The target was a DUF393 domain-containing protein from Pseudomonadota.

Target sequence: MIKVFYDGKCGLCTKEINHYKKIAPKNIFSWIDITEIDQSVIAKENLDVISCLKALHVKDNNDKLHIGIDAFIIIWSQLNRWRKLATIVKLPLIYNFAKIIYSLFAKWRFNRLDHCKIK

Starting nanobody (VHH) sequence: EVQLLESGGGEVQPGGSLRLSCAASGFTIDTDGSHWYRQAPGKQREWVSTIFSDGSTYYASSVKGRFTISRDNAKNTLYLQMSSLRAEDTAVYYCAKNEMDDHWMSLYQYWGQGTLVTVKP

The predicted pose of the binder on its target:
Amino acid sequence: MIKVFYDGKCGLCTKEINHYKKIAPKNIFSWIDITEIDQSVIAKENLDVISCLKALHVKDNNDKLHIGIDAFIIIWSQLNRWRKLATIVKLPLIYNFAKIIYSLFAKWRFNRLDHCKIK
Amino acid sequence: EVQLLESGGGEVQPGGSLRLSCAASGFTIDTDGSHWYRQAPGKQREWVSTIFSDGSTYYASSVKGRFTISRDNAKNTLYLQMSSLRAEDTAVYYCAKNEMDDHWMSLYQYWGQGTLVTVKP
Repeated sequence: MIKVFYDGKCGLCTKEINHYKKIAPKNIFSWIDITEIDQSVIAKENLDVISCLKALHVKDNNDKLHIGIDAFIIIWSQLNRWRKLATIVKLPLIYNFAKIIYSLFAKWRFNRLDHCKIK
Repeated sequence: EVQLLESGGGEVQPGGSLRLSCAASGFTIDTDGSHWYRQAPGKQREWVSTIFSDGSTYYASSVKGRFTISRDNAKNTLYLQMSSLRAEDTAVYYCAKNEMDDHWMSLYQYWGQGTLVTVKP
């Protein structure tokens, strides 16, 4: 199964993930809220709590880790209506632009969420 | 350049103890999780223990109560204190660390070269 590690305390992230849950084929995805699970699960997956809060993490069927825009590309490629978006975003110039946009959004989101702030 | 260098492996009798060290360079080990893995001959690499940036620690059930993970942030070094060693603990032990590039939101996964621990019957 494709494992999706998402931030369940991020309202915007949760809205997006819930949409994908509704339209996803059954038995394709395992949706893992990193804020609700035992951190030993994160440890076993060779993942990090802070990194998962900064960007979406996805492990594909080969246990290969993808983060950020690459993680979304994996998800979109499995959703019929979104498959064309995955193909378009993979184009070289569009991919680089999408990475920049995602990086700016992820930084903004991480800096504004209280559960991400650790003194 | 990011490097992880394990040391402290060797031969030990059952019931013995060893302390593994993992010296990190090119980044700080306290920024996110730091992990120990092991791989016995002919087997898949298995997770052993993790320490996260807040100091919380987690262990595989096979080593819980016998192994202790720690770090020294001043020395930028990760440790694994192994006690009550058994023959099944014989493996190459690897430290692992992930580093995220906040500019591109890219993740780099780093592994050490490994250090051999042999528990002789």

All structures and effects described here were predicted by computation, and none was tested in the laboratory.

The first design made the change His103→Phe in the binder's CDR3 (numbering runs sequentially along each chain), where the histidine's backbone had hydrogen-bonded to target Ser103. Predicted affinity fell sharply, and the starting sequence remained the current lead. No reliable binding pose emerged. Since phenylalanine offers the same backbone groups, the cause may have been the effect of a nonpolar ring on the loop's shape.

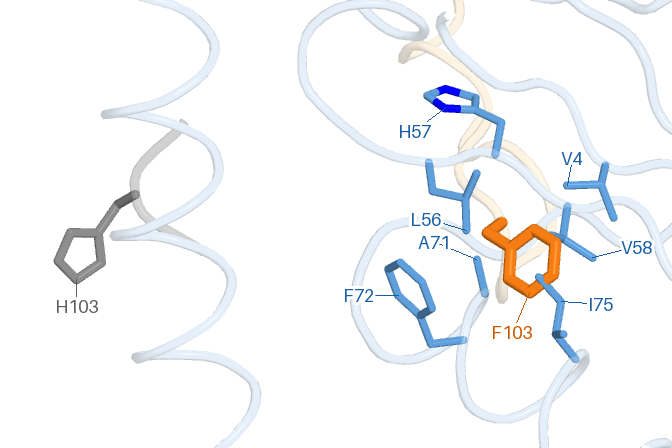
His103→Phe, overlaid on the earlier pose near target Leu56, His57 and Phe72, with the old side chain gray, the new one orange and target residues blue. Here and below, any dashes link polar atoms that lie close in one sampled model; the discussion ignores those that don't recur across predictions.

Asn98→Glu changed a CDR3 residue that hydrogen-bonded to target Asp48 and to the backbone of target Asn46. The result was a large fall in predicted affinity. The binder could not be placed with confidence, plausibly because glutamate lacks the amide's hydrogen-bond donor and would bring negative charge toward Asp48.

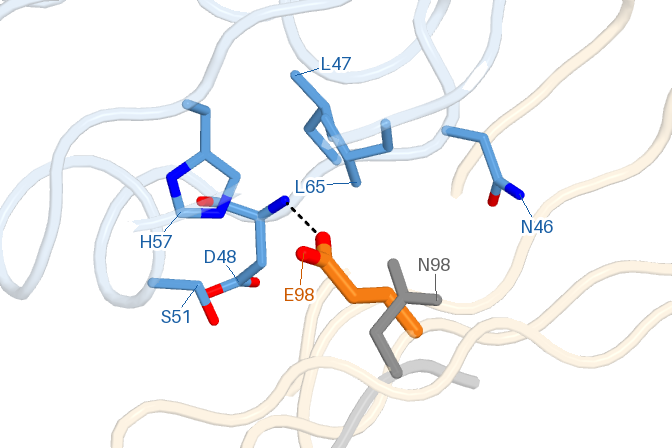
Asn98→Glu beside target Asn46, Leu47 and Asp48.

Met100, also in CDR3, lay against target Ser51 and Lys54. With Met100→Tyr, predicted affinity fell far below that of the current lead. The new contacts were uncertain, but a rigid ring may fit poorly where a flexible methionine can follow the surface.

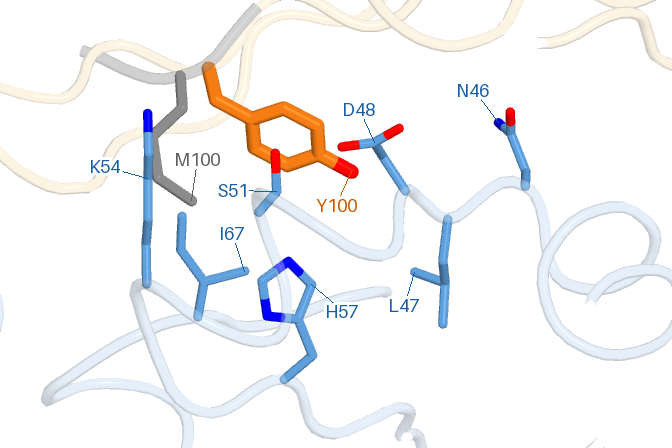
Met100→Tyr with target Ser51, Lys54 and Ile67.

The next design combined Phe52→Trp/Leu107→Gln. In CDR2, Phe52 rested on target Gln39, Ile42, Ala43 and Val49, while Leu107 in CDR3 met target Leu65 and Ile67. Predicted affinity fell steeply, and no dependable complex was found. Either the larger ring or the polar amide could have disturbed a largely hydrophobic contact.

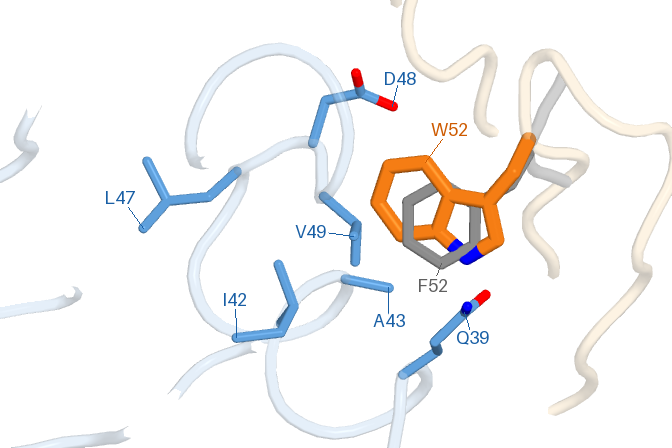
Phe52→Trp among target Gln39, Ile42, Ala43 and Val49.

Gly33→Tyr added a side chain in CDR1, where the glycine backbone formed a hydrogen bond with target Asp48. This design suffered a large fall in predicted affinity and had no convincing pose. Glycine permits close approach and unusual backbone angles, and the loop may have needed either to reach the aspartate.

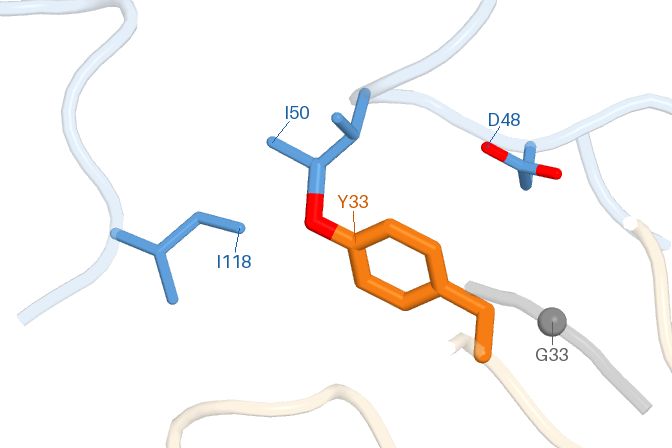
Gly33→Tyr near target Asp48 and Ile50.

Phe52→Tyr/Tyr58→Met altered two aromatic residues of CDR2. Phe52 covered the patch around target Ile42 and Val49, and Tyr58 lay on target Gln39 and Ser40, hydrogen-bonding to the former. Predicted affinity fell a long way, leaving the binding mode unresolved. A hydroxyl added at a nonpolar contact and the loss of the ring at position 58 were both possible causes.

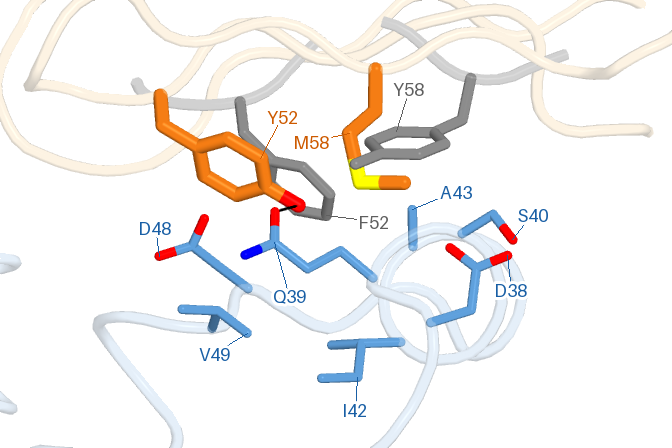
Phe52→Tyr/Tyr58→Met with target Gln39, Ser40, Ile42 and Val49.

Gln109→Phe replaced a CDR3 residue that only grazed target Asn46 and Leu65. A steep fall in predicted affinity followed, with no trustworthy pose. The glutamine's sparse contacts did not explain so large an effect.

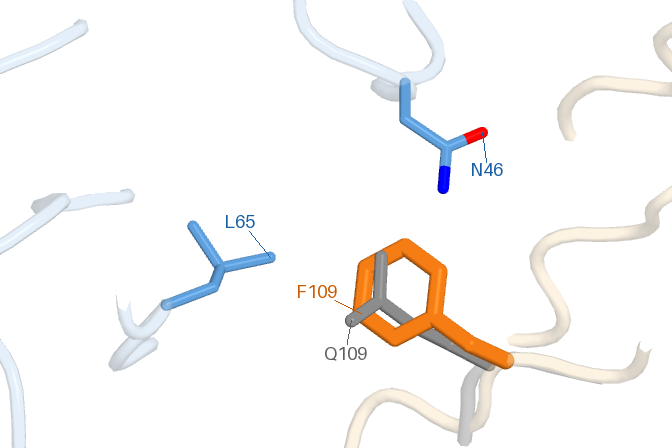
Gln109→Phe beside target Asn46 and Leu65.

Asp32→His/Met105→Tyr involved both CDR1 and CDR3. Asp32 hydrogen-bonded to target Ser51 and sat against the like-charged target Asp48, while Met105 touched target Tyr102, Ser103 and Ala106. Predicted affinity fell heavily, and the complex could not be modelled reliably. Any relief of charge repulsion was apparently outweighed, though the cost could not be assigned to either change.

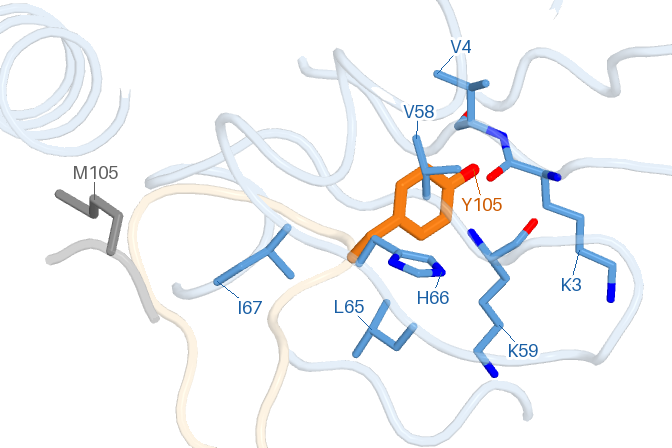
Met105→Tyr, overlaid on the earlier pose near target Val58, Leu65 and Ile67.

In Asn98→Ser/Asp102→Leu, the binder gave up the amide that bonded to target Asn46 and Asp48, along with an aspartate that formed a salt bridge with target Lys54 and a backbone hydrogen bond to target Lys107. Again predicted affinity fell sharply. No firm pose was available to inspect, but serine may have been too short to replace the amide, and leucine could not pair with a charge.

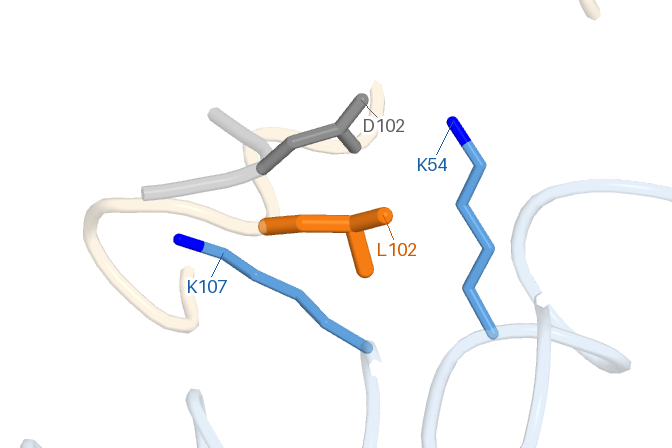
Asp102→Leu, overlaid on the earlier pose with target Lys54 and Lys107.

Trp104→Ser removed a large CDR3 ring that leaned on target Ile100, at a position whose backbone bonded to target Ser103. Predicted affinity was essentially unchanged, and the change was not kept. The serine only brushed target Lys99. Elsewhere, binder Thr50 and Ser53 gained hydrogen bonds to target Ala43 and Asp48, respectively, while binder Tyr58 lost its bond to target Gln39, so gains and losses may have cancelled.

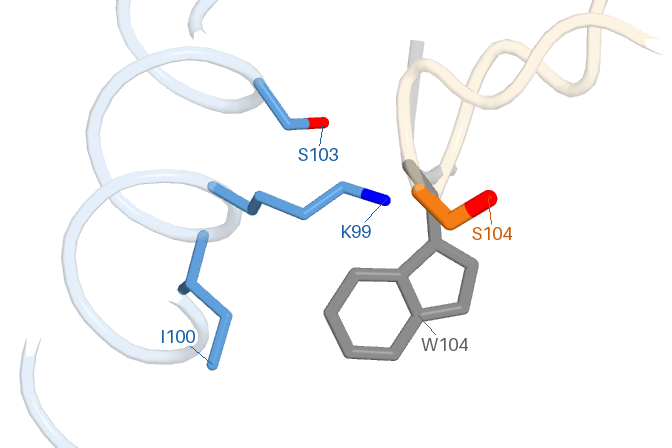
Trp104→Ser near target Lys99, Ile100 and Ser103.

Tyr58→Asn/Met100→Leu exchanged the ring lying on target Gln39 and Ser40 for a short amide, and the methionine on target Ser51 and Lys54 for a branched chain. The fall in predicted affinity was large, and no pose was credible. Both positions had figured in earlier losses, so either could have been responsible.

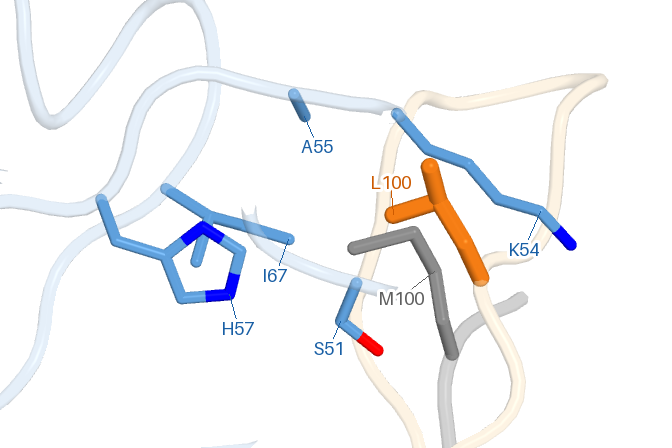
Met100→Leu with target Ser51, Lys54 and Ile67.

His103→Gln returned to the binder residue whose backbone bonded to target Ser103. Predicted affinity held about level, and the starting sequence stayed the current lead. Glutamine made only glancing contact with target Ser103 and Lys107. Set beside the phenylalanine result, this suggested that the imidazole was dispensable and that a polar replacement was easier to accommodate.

_DIRECTIONS FOR THIS TASK_
In the entries above, find every line holding the word "Amino" and copy it out.

_SOLUTION FOR THIS PROBLEM_
Amino acid sequence: MIKVFYDGKCGLCTKEINHYKKIAPKNIFSWIDITEIDQSVIAKENLDVISCLKALHVKDNNDKLHIGIDAFIIIWSQLNRWRKLATIVKLPLIYNFAKIIYSLFAKWRFNRLDHCKIK
Amino acid sequence: EVQLLESGGGEVQPGGSLRLSCAASGFTIDTDGSHWYRQAPGKQREWVSTIFSDGSTYYASSVKGRFTISRDNAKNTLYLQMSSLRAEDTAVYYCAKNEMDDHWMSLYQYWGQGTLVTVKP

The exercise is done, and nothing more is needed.